The Shivling one was totally out there. And the story... Quite likely it it helped put me off any serious alpine stuff... ; -)
Yeah that Shadows and Light pic was just a sandbag. Good send! I could never get keen enough to try it twice.

Pat
5-Dec-2011
9:45:07 PM
I'm pretty sure the picture was not of the four you mention above, but of Michael Groom.

wallwombat
5-Dec-2011
10:25:35 PM
It wasn't Groom.

It was a full page ad for MDs and it was in Wild in the mid/late 1980s.

I reckon Micheal Groom would have been a teenager then.

I think it was some members of the ITP (who useful mentioned earlier). Not sure of the mountain.
kieranl
5-Dec-2011
10:31:24 PM
On 4/12/2011 useful wrote:
>OK simon, I'll be serious for a bit.
>
>Three photos that changed me for how I view climbing:
>
>#1: A pic in Rock of someone retreating off Shivling (i think) in near
>white out conditions.
Close but actually Changabang (1982 I think). There was a poster of it in the Willows for many years.
And Steve has the participants correct.
gfdonc
6-Dec-2011
10:48:51 AM
Yes I was having a mature age moment there, it was Changabang. I knew it wasn't Shivling, that was Rick White and Greg Child I think.
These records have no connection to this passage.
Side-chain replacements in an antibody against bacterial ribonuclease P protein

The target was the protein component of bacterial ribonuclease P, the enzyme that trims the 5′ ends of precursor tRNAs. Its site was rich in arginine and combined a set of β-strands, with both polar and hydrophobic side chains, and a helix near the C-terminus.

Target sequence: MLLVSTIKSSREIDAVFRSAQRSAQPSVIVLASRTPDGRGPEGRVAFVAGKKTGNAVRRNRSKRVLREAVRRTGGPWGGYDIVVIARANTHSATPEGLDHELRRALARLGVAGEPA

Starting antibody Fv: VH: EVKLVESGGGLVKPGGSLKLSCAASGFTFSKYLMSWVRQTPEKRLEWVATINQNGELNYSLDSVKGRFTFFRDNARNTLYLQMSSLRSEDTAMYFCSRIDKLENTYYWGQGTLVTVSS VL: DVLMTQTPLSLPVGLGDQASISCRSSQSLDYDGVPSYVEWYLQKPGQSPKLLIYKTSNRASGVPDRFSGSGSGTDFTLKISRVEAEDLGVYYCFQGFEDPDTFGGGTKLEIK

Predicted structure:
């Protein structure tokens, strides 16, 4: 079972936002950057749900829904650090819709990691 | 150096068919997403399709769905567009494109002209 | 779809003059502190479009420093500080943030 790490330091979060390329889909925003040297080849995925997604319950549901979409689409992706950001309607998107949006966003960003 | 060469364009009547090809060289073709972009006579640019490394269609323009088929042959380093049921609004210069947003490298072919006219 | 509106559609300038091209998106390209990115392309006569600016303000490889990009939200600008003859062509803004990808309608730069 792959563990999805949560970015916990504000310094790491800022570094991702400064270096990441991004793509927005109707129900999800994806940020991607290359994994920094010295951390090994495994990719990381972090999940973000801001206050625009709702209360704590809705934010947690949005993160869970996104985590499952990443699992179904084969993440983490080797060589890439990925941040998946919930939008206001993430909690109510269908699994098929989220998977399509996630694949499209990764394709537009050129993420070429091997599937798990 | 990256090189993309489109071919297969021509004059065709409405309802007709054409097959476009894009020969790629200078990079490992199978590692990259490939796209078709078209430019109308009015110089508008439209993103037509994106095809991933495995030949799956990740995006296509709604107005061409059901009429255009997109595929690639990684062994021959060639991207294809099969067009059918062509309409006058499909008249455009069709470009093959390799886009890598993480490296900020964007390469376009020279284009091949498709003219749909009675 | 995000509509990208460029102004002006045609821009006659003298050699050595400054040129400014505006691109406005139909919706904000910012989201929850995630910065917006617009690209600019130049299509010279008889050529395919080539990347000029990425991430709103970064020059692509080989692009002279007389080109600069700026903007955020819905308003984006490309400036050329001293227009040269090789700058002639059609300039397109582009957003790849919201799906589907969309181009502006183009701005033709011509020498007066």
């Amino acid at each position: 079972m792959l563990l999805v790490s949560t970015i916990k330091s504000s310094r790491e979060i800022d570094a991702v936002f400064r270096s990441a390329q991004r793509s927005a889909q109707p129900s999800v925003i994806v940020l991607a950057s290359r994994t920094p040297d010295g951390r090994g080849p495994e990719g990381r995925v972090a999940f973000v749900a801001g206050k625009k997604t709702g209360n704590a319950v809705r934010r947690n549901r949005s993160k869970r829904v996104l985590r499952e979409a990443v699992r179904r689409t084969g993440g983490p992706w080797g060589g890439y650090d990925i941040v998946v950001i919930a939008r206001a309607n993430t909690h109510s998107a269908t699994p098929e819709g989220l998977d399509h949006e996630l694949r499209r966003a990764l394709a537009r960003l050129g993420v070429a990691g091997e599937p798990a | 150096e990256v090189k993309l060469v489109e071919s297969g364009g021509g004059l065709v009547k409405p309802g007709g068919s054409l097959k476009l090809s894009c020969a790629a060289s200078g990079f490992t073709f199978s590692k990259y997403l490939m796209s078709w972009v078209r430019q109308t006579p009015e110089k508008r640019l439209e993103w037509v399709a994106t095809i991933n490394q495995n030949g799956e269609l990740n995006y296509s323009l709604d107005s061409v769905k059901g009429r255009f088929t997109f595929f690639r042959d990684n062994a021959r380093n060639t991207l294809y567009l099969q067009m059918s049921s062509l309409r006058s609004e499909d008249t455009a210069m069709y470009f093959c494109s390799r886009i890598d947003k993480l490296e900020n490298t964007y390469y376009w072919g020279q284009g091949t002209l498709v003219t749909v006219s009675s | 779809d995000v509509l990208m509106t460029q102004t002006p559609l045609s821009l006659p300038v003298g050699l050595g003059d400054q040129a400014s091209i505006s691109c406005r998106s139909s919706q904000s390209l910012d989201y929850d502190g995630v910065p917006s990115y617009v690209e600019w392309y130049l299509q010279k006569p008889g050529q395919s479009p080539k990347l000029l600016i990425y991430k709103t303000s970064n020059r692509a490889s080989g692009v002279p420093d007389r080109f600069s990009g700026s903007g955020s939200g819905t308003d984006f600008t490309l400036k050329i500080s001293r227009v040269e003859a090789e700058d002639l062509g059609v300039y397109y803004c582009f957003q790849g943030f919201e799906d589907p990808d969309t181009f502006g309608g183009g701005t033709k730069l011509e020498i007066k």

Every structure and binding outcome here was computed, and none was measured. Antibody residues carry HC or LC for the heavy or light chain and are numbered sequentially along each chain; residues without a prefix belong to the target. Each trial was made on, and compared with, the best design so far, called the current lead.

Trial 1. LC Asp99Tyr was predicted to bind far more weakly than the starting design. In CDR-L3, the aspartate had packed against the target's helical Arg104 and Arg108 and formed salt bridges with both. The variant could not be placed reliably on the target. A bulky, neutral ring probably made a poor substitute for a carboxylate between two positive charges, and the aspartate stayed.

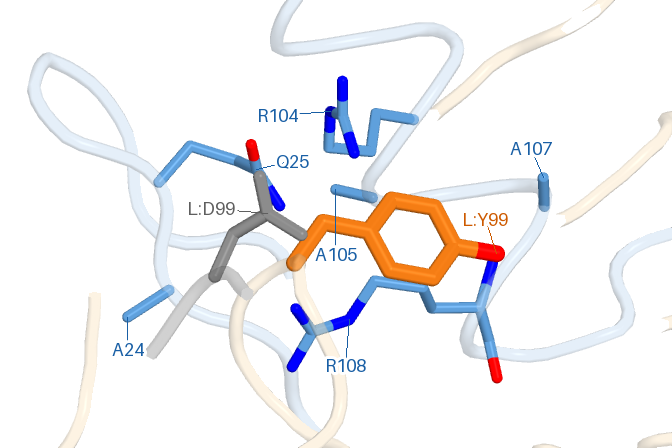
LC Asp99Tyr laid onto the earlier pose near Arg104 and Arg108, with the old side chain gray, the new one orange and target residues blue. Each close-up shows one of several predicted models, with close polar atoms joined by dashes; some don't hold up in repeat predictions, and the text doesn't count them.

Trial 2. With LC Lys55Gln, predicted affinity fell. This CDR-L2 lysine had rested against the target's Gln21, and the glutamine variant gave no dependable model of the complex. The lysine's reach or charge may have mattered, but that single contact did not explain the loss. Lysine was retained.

The poster was Chouinard equipment I believe.
kieranl
6-Dec-2011
1:18:09 PM
It's a poignant shot in many ways. Changabang was the last foray of the full Turkey Patrol. Mark Moorhead died in 1983 on Makalu, on the same trip as Bill Denz, then Craig Nottle died on Everest the following year just before Fred From.
onsight
6-Dec-2011
2:47:56 PM

Does anyone in Melbourne have a PA system (mike/amp/speakers) that we can borrow for the show on the 20th? Just to save us hiring it...

ChuckNorris
6-Dec-2011
5:48:00 PM
I did a search to see if I could find a copy of the photo online. Couldn't find the photo but came across this e-book of australian mountaineering. You may have seen it before but the bits I read last night seemed pretty good...This is a link to Chapter 19 about the early days of the ITP

http://epress.anu.edu.au/apps/bookworm/view/Himalayan+Dreaming%3A+Australian+mountaineering+in+the+great+ranges+of+Asia%2C+1922–1990/5361/ch19.xhtml#toc-anchor
onsight
7-Dec-2011
9:37:20 AM
On 6/12/2011 useful wrote:
>... came across this e-book of australian mountaineering.

Wow what a fantastic piece of research. I think it's awesome someone has written all that up.
onsight
7-Dec-2011
9:39:50 AM

I'm psyched for the BIG show in Sydney tonight!

Just wanted to take this opportunity to thank the folk at the Sydney Rockclimbing Club for all their help organising it. Legends! Should be lots of fun.